While I haven’t posted here in a while, I have a lot of new projects in progress, and a number of events to announce.
I’ll be showing my work at Land of Tomorrow in Lexington during the month of December, and will be part of the Prospectives ’12 International Festival of Digital Art in October. I’m (or perhaps I should say, my robot is) currently in a show of robot-produced paintings at Arizona State University through December. I’ll deliver an invited talk at the University of Arizona’s School of Information, Science, Technology and the Arts (SISTA) in mid October, and another at Evergreen State College in January.
Also, my latest project will be launched here shortly (within the next couple weeks). More on that soon.

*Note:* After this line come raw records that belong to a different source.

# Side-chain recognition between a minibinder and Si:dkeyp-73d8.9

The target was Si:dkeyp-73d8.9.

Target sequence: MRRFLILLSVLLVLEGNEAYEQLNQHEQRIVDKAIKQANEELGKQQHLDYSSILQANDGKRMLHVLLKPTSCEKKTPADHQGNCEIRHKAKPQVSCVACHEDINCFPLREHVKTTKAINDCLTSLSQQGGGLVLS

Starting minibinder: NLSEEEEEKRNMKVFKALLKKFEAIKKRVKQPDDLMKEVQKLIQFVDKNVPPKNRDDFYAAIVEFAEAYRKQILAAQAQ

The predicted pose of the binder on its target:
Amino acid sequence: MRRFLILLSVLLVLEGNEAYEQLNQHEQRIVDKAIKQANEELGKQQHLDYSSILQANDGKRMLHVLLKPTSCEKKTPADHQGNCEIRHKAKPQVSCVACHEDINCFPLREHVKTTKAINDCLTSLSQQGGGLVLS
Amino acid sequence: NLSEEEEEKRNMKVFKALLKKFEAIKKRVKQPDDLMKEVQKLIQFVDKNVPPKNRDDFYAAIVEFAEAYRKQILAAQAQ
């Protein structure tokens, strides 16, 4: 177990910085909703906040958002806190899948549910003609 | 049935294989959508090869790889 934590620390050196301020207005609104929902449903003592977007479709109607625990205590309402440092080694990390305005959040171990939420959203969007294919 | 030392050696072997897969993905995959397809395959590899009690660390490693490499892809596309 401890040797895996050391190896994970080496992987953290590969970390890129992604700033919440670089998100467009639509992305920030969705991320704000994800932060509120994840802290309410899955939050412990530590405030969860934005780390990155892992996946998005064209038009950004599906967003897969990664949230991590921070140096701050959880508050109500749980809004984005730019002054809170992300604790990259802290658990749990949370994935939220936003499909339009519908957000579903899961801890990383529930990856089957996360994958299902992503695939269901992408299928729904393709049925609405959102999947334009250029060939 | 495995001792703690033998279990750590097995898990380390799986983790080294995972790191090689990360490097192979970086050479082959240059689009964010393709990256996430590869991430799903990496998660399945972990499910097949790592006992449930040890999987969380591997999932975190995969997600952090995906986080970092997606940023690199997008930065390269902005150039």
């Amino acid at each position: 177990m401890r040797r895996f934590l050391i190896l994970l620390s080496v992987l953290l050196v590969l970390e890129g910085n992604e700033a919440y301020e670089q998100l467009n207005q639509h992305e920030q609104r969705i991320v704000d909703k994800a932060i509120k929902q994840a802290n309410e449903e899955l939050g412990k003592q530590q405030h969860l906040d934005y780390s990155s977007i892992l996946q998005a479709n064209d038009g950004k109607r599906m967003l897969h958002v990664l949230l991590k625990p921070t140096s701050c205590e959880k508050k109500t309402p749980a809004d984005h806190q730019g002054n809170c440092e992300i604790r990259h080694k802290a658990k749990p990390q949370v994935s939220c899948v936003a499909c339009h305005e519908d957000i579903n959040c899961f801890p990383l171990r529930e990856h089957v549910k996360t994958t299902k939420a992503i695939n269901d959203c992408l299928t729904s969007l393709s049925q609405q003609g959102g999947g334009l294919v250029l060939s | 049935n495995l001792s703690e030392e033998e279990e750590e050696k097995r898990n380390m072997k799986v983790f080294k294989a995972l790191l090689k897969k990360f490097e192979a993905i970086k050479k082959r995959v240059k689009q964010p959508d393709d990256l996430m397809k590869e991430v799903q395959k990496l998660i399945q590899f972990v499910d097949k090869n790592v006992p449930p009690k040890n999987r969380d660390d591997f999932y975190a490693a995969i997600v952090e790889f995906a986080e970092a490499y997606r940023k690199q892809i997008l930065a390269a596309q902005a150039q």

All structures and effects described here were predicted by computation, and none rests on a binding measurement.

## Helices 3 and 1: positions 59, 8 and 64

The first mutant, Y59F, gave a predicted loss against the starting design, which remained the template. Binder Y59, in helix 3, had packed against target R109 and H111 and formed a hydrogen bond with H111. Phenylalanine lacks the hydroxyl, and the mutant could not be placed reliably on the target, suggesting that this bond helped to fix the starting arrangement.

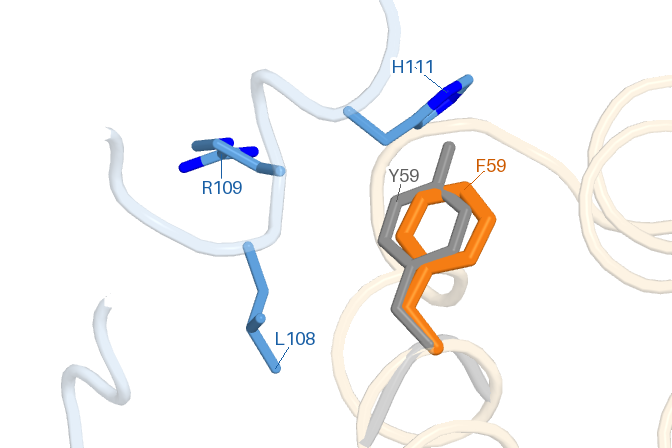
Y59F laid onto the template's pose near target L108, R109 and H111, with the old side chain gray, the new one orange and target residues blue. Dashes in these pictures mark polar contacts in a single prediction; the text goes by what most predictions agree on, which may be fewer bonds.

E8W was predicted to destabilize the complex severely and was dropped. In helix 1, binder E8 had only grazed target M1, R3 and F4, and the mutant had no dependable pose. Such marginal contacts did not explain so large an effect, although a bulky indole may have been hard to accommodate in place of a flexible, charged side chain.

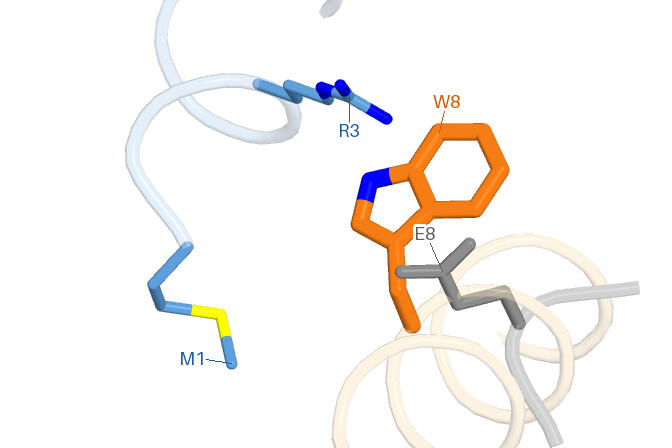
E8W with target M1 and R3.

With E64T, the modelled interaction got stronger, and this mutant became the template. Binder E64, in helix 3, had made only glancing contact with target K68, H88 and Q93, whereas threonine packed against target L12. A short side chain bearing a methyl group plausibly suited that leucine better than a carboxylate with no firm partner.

Finally, I’ve rewritten my artist statement. Here it is:
We all live with and rely on technologies in our daily life. At the heart of these technologies is software, a human-designed yet immaterial object that gives these technologies agency and enables them to interact with others. In my work I focus on the cultural, social, and political effects of this software. What does it mean for human creativity when a computational system can paint its own artworks? How is an interface that foregrounds our friend count changing our conceptions of friendship? Why do we become emotionally attached to software systems and what does this attachment enable for those who made them? To enable personal consideration of questions like these, I construct interactive experiences and interventions that make the familiar unfamiliar, revealing the ways that software prescribes our behavior and thus, how it changes who we are.